### INFORMATION GIVEN

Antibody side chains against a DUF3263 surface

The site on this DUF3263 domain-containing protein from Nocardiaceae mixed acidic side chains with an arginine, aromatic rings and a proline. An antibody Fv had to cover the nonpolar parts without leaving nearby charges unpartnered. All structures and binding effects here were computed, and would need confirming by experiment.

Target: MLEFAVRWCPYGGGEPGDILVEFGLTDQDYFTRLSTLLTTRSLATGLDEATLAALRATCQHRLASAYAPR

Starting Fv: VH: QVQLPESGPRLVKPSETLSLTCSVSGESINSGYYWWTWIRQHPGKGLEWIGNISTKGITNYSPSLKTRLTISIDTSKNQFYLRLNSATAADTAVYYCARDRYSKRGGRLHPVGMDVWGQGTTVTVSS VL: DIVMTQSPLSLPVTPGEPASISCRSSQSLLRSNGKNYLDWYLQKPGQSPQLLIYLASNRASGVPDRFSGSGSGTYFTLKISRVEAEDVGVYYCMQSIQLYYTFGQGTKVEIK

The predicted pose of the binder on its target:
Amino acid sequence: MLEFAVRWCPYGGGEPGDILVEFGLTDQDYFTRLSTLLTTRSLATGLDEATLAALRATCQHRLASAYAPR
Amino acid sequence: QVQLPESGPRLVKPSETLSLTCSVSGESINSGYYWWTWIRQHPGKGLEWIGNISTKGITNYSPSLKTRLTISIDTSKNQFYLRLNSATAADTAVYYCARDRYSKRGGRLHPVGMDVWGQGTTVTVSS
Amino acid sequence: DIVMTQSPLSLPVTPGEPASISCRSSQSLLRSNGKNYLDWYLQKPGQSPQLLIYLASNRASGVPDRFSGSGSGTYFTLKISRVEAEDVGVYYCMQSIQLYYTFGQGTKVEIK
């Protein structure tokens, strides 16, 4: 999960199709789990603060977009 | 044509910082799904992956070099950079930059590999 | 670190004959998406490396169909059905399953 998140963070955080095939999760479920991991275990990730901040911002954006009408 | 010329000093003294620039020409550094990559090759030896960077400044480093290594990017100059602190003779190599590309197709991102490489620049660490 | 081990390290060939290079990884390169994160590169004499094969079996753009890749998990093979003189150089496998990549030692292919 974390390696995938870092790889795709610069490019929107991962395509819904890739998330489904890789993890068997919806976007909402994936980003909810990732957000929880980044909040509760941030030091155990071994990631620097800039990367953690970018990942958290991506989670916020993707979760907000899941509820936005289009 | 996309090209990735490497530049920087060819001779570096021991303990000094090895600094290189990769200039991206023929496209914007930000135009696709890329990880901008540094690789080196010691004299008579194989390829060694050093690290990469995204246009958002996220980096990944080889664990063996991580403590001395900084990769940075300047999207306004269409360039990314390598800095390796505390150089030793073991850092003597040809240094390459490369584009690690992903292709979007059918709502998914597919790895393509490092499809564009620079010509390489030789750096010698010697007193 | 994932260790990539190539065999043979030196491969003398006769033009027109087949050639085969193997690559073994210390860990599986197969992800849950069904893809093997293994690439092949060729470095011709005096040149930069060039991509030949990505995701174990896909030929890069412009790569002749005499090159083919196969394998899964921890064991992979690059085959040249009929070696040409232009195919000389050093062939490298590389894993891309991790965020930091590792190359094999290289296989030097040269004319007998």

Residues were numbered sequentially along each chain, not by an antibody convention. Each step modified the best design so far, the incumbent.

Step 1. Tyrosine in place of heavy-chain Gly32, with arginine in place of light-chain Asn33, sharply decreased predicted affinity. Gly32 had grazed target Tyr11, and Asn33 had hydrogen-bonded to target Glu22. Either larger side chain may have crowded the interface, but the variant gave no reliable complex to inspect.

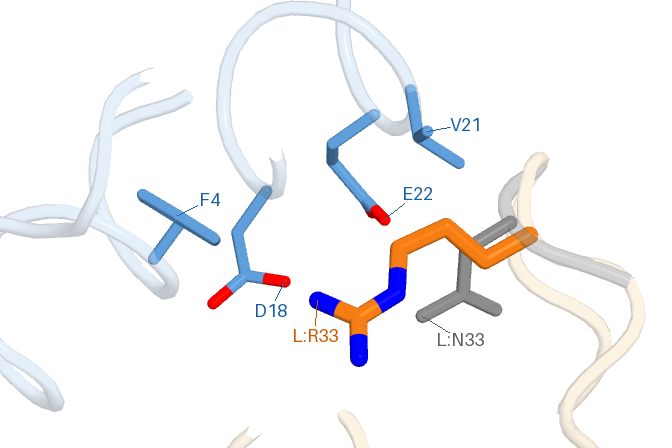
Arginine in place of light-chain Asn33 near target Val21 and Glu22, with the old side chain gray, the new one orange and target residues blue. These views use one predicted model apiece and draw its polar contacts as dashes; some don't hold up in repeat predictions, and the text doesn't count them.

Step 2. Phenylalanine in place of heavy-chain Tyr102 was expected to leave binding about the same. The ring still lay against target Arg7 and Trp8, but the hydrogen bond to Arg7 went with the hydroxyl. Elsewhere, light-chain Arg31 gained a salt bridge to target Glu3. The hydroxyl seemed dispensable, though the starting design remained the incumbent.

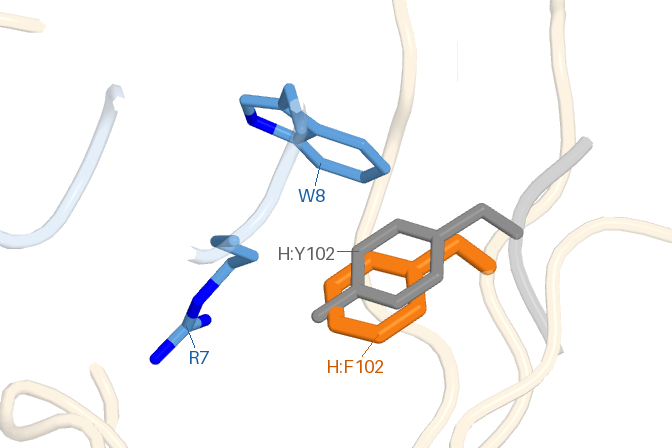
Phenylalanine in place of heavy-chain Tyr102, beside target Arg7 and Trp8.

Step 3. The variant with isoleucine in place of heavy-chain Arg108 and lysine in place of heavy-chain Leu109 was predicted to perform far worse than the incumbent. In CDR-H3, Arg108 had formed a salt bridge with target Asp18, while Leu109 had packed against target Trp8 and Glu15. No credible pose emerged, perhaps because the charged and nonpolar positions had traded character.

### WHAT THE TASK REQUIRES
Your task is to find every line above containing the word "chains" and copy it.

### ANSWER FOR THE TASK
Antibody side chains against a DUF3263 surface
The site on this DUF3263 domain-containing protein from Nocardiaceae mixed acidic side chains with an arginine, aromatic rings and a proline. An antibody Fv had to cover the nonpolar parts without leaving nearby charges unpartnered. All structures and binding effects here were computed, and would need confirming by experiment.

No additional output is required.